Lukens earned her Ph.D. in political science at the University of Hawaii-Mānoa, studying culture and identity in community-based food movements. She has taught a wide array of courses including global politics, the politics of food, and power in America. Lukens is cofounder of the Hawaiʻi Food Policy Council where she serves as board vice president. She is formerly the RISE program director at Kupu.
“We are excited to add Dr. Lukens and Ms. Ho to our staff and to create an official home for our work in Hawaii,” said Andrew Kimbrell, executive director, Center for Food Safety. “Hawaiʻi is an exceptionally beautiful place with unique culture and biodiversity. However, its year-round stable climate also makes it an attractive place for agrichemical companies to conduct their pesticide and genetic experiments. The people of Hawaiʻi are doing the world a service by questioning destructive practices and standing up to large chemical corporations. We are proud to join them in their efforts and to help bring national attention to those on the front lines in the fight for the future of food,” added Kimbrell.

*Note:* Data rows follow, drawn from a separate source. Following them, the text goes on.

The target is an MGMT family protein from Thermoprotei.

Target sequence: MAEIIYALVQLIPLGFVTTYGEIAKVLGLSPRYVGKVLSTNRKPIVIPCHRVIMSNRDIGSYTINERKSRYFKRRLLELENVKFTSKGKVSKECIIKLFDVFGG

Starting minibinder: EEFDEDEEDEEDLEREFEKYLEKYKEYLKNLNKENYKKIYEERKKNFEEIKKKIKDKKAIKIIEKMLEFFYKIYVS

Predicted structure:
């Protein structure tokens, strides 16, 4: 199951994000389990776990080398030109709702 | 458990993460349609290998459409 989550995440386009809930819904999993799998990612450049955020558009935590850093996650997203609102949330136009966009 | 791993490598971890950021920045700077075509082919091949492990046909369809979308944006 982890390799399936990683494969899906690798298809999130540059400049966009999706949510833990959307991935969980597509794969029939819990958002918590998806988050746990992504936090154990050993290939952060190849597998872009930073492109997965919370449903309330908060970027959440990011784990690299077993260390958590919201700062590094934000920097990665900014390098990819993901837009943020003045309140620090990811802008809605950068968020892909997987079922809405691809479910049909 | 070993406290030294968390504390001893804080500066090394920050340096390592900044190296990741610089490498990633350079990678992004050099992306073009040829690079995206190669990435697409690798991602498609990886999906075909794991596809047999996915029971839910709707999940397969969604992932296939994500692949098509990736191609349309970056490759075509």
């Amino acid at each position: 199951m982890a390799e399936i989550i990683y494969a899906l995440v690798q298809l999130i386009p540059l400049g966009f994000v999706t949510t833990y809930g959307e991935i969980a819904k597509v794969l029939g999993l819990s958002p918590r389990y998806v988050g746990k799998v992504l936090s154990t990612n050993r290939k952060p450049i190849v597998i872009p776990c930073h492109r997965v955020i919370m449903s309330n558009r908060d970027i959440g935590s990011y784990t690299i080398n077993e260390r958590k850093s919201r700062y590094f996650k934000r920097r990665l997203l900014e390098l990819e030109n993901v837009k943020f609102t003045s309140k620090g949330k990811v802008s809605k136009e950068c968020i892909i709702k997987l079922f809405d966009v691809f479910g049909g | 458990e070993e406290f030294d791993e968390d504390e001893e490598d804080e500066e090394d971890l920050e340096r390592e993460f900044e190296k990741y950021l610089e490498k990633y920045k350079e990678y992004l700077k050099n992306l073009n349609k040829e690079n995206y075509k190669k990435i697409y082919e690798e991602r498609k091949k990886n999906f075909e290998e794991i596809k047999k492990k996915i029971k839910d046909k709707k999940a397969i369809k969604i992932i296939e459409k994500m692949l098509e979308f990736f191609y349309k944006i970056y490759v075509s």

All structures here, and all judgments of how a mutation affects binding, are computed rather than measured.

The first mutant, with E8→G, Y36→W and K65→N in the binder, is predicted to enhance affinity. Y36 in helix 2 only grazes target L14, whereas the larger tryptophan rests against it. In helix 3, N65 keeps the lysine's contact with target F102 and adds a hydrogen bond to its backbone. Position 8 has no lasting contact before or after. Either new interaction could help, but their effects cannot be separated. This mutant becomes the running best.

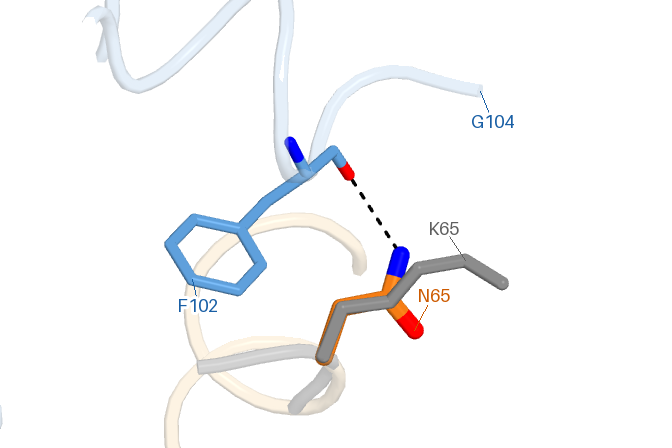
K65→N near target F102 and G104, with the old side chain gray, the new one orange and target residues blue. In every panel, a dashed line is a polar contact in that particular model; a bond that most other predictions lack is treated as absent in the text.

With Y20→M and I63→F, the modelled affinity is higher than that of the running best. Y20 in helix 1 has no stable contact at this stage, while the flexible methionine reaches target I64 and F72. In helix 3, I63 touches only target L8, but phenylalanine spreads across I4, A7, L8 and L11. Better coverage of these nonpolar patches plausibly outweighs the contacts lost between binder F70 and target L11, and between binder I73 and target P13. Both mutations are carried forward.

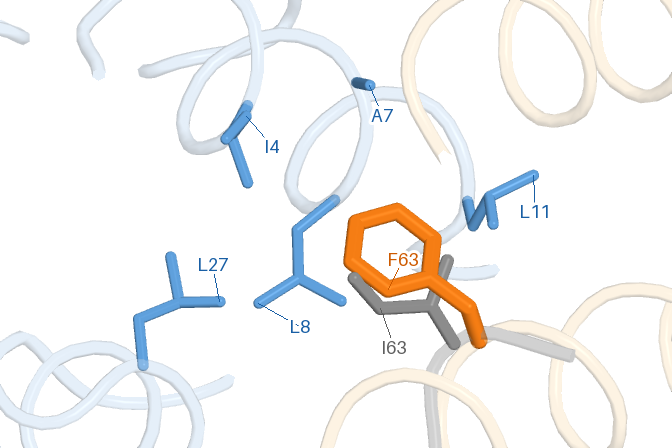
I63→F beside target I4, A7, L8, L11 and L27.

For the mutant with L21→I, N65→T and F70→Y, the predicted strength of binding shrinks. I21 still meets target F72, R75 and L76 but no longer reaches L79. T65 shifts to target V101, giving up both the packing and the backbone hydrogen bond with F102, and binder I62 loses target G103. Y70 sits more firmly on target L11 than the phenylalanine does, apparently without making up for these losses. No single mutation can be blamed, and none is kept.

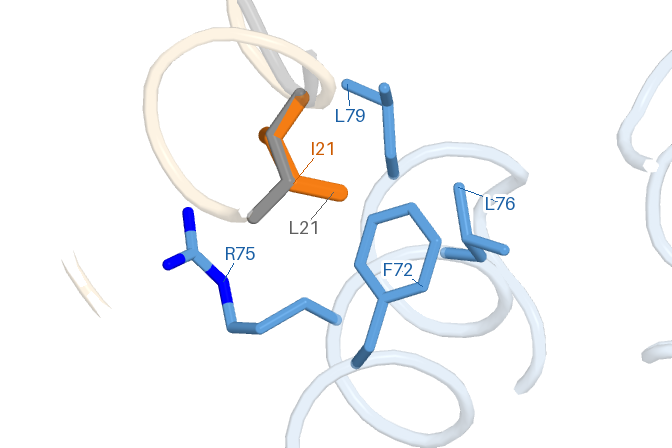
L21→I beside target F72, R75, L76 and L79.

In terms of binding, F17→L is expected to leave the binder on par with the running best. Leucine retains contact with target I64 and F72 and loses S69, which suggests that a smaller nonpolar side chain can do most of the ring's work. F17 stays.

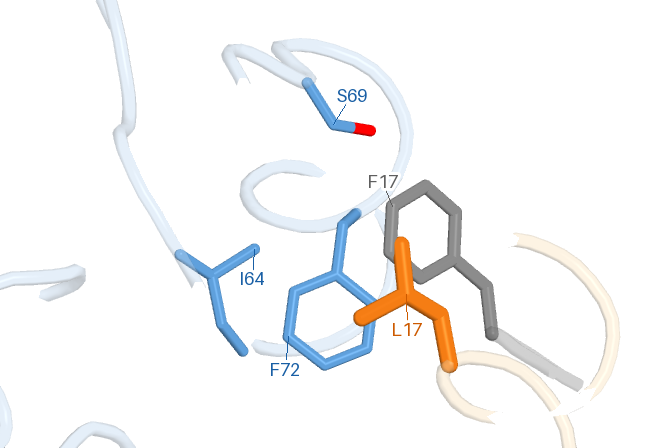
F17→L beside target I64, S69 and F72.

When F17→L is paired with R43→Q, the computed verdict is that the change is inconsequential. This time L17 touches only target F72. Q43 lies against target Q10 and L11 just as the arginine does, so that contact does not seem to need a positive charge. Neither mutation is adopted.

CFS has thousands of members in Hawaii, is a founding member of Hawaiʻi SEED (2005) and has a long history of collaboration with groups such as Label It Hawaii, Malama Kauai, Onipa`a Na Hui Kalo, GMO Free Kauai, Ohana O` Kauai, GMO Free Maui, GMO Free Hawaiʻi Island and many more. They plan to grow the office to include several staff and a Hawaiʻi based attorney.
“The food movement is growing and its political power is being felt from county council meetings in Kauai all the way to halls of Congress in D.C. Center for Food Safety is proud to be a leader of the movement, and we have expanded to meet the needs of the community,” added Kimbrell. “The people of Hawaiʻi have been fighting to protect their food, their rights and their seeds, and communities on the mainland have much to learn from their efforts.”
Center for Food Safety is a national, nonprofit, membership organization founded in 1997 to protect human health and the environment by curbing the use of harmful food production technologies and by promoting organic and other forms of sustainable agriculture. CFS maintains offices in Washington, D.C.; San Francisco, California; Portland, Oregon; Honolulu, Hawaii; and has half a million members across the country. More information can be found at www.centerforfoodsafety.org.